Generally, no. Mediation communications are privileged and inadmissible in court. Florida law prevents participants from testifying about what was said during sessions, ensuring parties can negotiate freely without fear that their statements will be used as evidence.

What are the exceptions to mediation confidentiality in Florida?

Florida law mandates five primary exceptions: threats of bodily harm, mandatory reporting of child/elder abuse, communications used to plan or commit a crime, professional malpractice claims, and proceedings to void an agreement due to fraud or coercion.

Can a mediator be subpoenaed to testify in Florida?

Under the principle of mediator immunity, Florida mediators are statutorily prohibited from testifying about communications during mediation. Courts generally uphold this privilege to maintain the mediator’s role as a neutral, third-party facilitator during dispute resolution.

Is a signed mediation agreement confidential in Florida?

Unless the parties explicitly include a confidentiality clause in the document, a signed mediation settlement agreement is not confidential. Courts must be able to view and verify the executed agreement to enforce it.

When does mediation confidentiality begin in Florida?

Mediation confidentiality begins the moment a party contacts a mediator or provider to initiate the process. It extends to all pre-mediation communications made in furtherance of the mediation, as well as every formal session thereafter.

Can I sue someone for breaking mediation confidentiality?
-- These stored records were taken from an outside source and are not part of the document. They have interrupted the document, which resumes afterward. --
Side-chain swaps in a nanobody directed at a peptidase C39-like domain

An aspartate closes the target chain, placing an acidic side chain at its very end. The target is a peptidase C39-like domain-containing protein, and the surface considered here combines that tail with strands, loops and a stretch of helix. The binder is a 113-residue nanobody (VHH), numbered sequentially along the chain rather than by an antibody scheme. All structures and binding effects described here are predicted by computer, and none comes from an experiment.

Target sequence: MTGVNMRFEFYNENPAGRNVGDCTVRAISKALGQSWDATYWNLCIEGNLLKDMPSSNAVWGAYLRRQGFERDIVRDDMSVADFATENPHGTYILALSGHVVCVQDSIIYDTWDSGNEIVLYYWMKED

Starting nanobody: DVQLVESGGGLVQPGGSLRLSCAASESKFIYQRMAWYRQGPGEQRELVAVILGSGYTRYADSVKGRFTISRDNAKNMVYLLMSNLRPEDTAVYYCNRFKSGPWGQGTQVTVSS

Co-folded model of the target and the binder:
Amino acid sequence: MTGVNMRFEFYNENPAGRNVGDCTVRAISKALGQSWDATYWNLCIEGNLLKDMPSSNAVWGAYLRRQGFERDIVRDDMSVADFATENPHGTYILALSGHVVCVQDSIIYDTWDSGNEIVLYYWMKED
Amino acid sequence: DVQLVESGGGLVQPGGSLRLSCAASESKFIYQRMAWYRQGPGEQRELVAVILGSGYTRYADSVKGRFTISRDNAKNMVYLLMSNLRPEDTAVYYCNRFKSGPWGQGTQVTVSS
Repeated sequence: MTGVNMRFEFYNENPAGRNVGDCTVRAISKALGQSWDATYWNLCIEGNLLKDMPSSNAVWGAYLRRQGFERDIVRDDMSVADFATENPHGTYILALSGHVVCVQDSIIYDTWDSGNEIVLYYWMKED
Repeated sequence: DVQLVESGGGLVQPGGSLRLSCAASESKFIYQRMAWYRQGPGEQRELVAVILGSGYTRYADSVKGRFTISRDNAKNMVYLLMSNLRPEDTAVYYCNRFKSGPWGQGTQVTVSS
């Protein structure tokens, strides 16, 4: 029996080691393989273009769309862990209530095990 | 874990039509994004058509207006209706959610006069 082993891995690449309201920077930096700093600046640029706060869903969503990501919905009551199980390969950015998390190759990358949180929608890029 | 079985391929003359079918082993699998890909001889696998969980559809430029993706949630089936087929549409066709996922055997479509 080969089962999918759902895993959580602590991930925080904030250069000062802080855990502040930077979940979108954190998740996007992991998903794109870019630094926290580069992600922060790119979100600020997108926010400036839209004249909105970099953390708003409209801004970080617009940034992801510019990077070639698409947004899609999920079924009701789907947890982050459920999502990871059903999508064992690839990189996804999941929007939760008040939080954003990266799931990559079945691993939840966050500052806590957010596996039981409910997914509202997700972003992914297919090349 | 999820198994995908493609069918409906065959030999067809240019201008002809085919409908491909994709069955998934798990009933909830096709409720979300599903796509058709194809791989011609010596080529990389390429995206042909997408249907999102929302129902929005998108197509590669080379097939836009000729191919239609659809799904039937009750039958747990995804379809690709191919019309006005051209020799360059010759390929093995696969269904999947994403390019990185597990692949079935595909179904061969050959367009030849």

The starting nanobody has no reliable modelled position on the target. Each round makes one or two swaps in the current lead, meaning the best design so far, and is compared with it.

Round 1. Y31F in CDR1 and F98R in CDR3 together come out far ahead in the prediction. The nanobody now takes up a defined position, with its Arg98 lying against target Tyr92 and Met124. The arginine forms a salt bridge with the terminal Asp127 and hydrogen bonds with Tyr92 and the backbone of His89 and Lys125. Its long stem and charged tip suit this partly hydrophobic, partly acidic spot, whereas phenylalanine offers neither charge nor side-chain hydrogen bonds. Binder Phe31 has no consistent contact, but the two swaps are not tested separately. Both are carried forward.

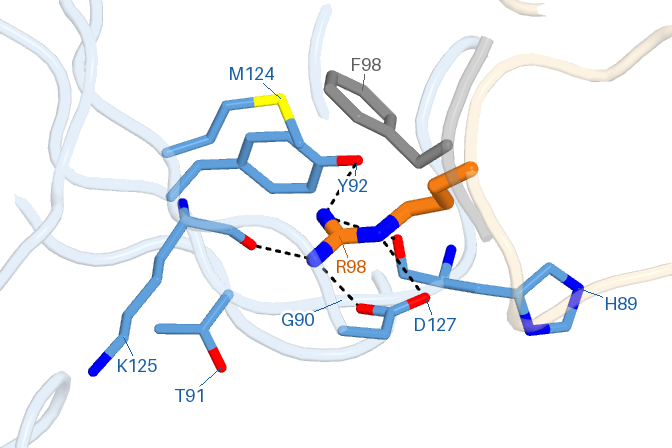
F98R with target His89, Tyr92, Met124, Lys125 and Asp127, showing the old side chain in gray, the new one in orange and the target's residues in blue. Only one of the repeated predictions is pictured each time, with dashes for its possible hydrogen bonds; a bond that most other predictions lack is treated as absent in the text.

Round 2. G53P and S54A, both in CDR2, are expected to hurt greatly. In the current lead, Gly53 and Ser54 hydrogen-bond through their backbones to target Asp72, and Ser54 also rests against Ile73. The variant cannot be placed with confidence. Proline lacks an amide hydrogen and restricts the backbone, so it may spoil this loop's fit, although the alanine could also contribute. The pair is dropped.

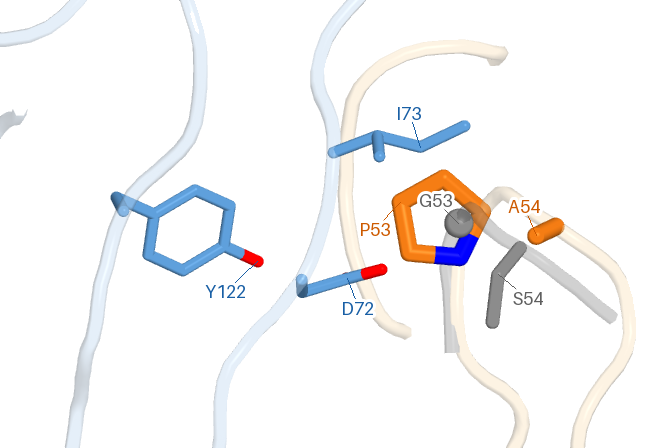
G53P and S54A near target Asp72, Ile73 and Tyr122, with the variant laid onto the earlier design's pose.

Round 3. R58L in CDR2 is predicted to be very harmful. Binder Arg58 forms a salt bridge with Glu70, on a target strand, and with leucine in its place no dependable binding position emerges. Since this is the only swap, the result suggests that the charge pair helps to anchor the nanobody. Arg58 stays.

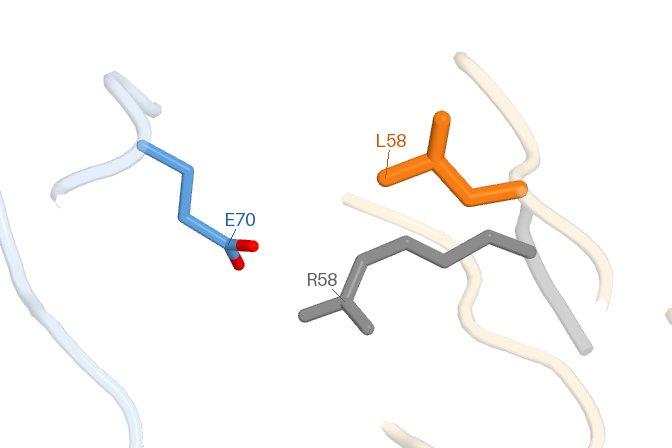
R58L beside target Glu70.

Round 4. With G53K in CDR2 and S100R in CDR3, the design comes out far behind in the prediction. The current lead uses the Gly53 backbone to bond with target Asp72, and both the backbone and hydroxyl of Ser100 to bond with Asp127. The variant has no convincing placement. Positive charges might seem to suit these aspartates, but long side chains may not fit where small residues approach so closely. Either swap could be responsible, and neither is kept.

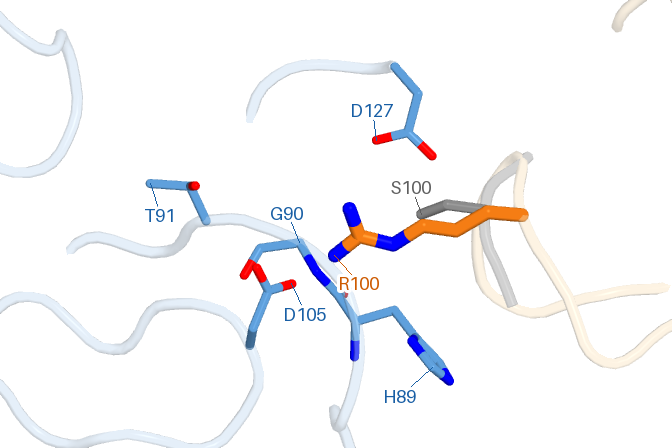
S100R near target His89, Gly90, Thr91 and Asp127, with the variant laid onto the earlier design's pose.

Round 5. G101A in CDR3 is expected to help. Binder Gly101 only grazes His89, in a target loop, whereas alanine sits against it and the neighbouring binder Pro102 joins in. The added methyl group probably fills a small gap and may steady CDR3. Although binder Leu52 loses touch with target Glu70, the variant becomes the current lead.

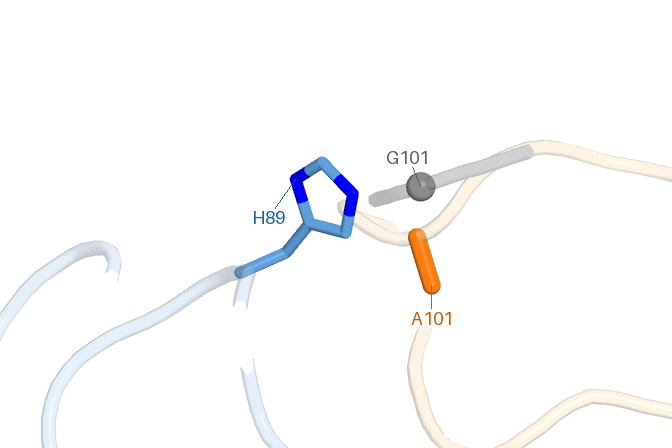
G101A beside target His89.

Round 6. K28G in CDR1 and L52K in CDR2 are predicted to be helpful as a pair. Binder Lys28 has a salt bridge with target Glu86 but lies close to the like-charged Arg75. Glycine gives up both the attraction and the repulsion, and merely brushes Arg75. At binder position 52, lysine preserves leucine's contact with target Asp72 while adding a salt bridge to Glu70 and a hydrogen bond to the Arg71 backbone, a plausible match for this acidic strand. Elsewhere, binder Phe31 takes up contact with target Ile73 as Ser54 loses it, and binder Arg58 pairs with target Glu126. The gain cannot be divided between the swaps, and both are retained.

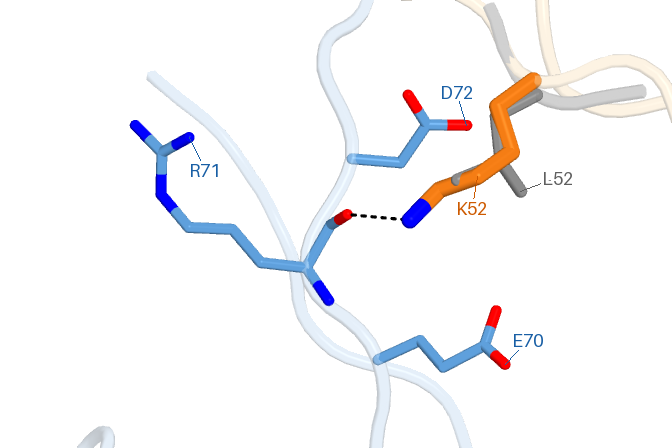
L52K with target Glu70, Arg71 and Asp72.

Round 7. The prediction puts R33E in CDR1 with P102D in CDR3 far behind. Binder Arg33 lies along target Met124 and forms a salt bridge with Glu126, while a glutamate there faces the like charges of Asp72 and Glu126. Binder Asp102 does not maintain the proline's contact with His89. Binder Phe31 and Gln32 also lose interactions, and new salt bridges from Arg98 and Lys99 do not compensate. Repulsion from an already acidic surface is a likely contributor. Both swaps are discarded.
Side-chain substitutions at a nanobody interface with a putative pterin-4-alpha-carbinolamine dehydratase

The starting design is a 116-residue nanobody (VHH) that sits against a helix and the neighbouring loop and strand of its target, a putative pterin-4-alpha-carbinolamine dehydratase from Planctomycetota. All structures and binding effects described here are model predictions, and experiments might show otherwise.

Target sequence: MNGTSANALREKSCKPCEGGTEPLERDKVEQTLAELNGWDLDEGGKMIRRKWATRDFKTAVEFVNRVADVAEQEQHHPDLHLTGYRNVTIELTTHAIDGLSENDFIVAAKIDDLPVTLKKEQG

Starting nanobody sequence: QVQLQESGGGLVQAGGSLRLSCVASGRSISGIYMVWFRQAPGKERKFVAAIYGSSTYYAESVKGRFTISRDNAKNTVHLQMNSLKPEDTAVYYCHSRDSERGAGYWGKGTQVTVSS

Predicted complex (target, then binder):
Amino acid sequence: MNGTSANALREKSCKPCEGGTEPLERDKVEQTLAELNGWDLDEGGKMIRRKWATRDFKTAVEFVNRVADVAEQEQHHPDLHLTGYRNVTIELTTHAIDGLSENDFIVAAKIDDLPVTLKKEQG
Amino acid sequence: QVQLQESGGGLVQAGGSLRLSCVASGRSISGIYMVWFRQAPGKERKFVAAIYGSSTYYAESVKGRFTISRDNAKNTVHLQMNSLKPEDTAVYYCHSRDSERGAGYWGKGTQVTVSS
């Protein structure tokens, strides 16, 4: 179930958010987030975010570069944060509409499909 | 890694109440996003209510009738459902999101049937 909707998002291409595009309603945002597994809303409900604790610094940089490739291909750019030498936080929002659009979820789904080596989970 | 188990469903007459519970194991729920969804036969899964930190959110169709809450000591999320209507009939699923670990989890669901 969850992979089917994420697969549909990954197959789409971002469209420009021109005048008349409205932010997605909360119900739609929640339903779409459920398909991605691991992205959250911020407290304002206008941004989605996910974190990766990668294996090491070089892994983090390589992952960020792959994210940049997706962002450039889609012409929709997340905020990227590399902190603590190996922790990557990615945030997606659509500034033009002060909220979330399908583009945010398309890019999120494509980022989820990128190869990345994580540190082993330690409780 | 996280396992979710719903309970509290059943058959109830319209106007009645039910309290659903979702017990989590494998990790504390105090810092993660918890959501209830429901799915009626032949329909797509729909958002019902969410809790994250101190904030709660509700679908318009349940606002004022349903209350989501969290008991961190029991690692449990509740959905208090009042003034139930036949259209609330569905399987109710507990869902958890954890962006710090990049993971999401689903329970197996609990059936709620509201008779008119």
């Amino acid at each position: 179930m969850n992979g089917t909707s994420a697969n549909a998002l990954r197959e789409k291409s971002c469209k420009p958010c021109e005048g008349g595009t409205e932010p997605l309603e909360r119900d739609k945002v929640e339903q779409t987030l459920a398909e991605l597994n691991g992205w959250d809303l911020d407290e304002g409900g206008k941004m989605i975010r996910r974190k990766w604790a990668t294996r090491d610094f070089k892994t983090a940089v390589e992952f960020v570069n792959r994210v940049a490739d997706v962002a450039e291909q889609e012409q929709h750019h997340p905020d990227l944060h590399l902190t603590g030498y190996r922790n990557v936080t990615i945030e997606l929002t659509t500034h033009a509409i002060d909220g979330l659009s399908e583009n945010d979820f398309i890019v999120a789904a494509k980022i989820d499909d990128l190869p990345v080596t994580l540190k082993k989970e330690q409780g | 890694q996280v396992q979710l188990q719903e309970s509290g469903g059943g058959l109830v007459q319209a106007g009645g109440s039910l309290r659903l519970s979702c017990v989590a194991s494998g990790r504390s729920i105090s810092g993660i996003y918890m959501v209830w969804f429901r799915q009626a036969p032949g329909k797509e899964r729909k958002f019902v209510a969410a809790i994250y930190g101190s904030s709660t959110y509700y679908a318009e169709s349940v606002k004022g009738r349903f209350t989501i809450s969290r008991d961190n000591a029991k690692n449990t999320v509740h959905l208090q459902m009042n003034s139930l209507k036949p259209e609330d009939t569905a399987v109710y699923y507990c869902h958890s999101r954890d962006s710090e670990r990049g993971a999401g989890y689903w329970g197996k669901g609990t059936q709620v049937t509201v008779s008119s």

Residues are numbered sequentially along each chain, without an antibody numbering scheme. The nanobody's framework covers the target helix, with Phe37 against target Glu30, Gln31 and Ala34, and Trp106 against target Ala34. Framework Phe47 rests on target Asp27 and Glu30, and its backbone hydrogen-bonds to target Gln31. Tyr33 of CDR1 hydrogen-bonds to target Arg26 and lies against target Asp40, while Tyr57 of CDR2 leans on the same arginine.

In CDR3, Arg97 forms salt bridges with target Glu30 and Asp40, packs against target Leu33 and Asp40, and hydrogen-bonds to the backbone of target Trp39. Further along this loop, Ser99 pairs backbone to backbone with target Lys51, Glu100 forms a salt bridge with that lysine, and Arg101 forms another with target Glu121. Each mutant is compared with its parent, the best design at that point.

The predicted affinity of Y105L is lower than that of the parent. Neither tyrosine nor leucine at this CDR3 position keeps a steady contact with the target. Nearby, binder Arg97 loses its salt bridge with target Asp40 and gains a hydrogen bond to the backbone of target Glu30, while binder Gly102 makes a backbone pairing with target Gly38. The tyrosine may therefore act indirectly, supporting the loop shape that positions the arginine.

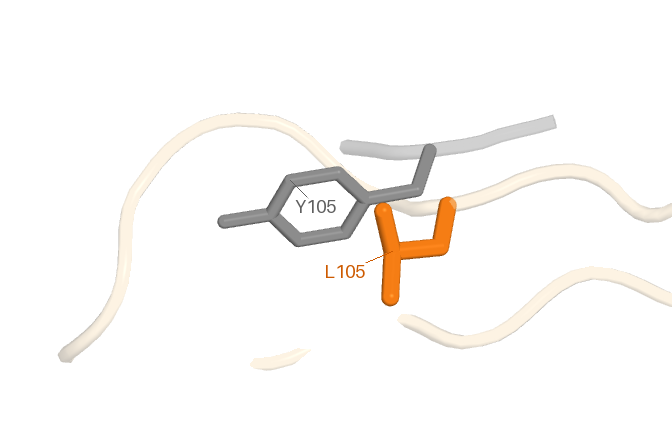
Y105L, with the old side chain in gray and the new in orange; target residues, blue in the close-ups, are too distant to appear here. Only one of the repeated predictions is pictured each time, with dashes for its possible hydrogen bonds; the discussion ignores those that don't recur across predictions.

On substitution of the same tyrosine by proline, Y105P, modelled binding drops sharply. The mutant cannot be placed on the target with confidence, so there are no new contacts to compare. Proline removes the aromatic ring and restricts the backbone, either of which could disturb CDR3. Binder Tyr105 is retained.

Yes. Under Florida Statute § 44.406, you can seek equitable relief, compensatory damages, and attorney fees if a participant knowingly and willfully discloses protected communications. Violators may also face court sanctions in court-ordered mediation cases.

Does discovery information become confidential if used in mediation?

No. Information that is otherwise admissible or subject to discovery—such as bank statements or pre-existing contracts—does not become confidential simply by being discussed in mediation. You cannot “hide” evidence by introducing it during a session.